The Member States’ Legislatures Still Dominate Lawmaking in the Bloc

Government regulation in Europe is increasingly a matter for politicians in Brussels. Yet, for the most part, the administration of government continues to be dominated by the governments of the member states.

Although the tug-of-war between Brussels and the national legislatures continues, the fact is member states generally retain unilateral control over national budgets, law-and-order issues, and over social policies like abortion. There is no European equivalent of the FBI, for instance. 

Moreover, as conflicts within the bloc between east and west over migrants continues, we see that member states are both more willing and more capable of pushing back against edicts from the central government than is the case with American states.

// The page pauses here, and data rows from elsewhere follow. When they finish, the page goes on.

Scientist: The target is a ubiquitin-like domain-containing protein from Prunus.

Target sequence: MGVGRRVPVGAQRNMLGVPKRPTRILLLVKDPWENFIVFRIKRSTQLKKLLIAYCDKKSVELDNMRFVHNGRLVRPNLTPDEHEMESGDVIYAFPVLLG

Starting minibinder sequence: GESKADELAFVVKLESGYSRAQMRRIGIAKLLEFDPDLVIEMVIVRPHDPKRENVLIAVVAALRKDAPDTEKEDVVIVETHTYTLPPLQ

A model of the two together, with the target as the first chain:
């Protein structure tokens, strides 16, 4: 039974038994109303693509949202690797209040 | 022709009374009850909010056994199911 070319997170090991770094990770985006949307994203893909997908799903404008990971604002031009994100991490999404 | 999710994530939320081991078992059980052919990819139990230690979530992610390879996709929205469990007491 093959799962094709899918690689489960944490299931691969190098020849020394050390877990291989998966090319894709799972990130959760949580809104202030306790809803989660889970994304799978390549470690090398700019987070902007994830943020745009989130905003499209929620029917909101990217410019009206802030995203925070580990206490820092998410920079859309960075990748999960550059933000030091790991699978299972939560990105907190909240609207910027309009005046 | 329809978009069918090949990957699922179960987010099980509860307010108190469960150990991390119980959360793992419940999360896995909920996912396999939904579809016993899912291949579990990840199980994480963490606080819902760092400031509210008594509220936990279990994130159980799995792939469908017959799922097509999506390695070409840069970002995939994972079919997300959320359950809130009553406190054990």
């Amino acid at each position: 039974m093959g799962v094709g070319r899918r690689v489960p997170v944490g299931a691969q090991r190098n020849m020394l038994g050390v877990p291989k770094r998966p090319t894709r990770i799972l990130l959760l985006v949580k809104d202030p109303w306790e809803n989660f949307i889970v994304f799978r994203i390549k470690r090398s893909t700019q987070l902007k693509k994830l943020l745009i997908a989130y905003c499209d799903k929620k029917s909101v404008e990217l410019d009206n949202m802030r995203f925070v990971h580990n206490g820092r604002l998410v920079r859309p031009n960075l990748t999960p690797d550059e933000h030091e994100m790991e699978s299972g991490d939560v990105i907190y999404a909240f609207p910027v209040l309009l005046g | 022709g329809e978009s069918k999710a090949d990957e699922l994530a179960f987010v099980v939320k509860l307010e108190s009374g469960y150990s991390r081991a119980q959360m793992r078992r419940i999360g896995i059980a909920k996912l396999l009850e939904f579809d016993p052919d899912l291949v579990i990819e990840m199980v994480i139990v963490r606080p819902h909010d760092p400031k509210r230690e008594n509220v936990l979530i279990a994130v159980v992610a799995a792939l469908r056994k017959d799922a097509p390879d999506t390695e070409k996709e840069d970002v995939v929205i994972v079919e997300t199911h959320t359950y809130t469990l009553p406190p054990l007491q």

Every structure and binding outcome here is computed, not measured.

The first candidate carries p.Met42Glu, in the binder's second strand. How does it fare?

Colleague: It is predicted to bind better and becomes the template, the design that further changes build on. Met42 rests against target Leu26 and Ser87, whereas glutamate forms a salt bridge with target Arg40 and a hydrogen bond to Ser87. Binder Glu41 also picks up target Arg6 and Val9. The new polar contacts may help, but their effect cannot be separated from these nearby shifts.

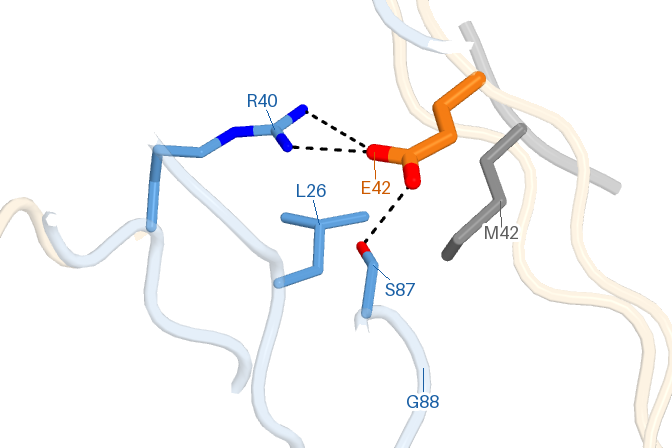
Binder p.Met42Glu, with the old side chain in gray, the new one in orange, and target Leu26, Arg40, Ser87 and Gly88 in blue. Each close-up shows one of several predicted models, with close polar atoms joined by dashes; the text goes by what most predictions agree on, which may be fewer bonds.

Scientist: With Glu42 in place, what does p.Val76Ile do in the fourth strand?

Member states even have unilateral control over their own national borders. While most members of the EU are subject, de jure, to the Schengen Agreement and its successor agreements, member states still maintain the de facto unilateral control. This was on clear display during the early months of the covid-19 panic, when numerous member states within the EU closed down much of the travel across their borders.

Exit Is Still Possible

Nothing better illustrates the EU’s greater level of decentralization than the fact that member states can still peacefully and legally leave the bloc.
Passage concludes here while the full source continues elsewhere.